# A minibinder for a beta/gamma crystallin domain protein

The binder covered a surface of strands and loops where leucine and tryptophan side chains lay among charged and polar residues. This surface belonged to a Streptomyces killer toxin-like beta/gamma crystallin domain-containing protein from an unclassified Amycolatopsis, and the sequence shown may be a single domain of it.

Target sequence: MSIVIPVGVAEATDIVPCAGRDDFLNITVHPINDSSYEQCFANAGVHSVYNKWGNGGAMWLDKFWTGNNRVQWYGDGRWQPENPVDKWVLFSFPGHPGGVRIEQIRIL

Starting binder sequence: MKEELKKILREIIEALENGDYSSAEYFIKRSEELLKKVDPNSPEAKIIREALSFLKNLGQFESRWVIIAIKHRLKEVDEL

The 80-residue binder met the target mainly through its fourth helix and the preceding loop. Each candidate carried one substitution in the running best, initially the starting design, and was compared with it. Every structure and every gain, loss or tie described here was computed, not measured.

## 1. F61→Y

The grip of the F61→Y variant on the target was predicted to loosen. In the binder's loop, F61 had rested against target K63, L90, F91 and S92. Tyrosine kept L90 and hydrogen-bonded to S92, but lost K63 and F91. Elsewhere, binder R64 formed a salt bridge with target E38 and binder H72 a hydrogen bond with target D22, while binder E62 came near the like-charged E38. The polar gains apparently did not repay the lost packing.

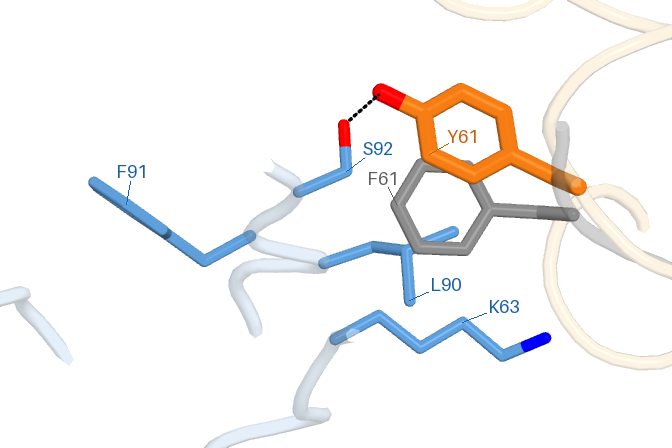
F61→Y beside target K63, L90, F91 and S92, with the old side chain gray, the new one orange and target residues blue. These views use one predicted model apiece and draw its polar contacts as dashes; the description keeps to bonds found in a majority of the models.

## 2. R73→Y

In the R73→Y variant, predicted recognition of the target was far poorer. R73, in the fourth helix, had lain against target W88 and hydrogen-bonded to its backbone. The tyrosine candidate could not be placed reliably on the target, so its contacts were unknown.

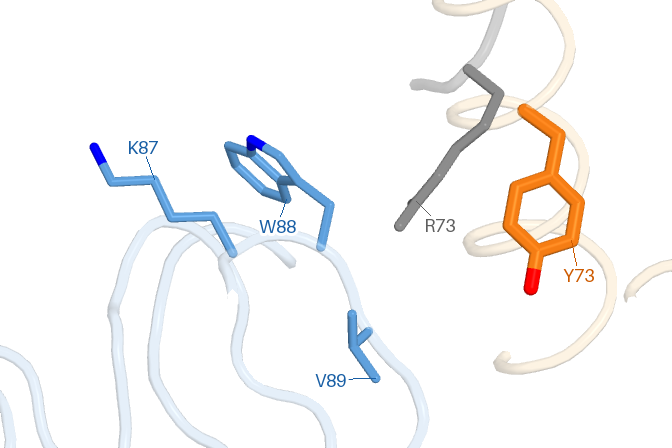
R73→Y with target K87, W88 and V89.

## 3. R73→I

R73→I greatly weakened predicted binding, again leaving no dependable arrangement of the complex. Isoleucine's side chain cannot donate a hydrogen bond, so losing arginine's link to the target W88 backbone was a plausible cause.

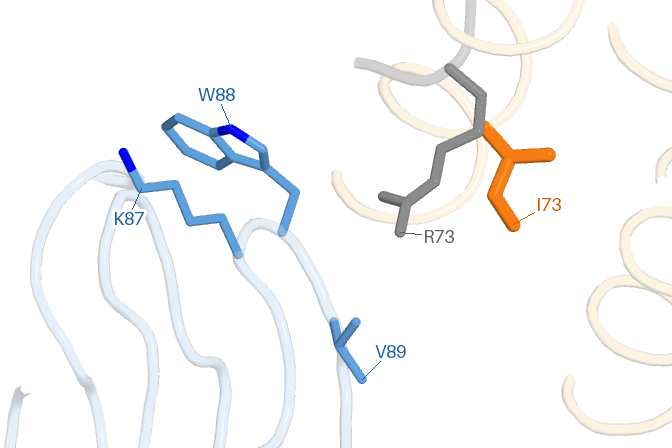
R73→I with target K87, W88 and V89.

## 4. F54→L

(Problem details):
Go through the listing above and quote it exactly, apart from its images.

(Result of the exercise):
# A minibinder for a beta/gamma crystallin domain protein

The binder covered a surface of strands and loops where leucine and tryptophan side chains lay among charged and polar residues. This surface belonged to a Streptomyces killer toxin-like beta/gamma crystallin domain-containing protein from an unclassified Amycolatopsis, and the sequence shown may be a single domain of it.

Target sequence: MSIVIPVGVAEATDIVPCAGRDDFLNITVHPINDSSYEQCFANAGVHSVYNKWGNGGAMWLDKFWTGNNRVQWYGDGRWQPENPVDKWVLFSFPGHPGGVRIEQIRIL

Starting binder sequence: MKEELKKILREIIEALENGDYSSAEYFIKRSEELLKKVDPNSPEAKIIREALSFLKNLGQFESRWVIIAIKHRLKEVDEL

The 80-residue binder met the target mainly through its fourth helix and the preceding loop. Each candidate carried one substitution in the running best, initially the starting design, and was compared with it. Every structure and every gain, loss or tie described here was computed, not measured.

## 1. F61→Y

The grip of the F61→Y variant on the target was predicted to loosen. In the binder's loop, F61 had rested against target K63, L90, F91 and S92. Tyrosine kept L90 and hydrogen-bonded to S92, but lost K63 and F91. Elsewhere, binder R64 formed a salt bridge with target E38 and binder H72 a hydrogen bond with target D22, while binder E62 came near the like-charged E38. The polar gains apparently did not repay the lost packing.

F61→Y beside target K63, L90, F91 and S92, with the old side chain gray, the new one orange and target residues blue. These views use one predicted model apiece and draw its polar contacts as dashes; the description keeps to bonds found in a majority of the models.

## 2. R73→Y

In the R73→Y variant, predicted recognition of the target was far poorer. R73, in the fourth helix, had lain against target W88 and hydrogen-bonded to its backbone. The tyrosine candidate could not be placed reliably on the target, so its contacts were unknown.

R73→Y with target K87, W88 and V89.

## 3. R73→I

R73→I greatly weakened predicted binding, again leaving no dependable arrangement of the complex. Isoleucine's side chain cannot donate a hydrogen bond, so losing arginine's link to the target W88 backbone was a plausible cause.

R73→I with target K87, W88 and V89.

## 4. F54→L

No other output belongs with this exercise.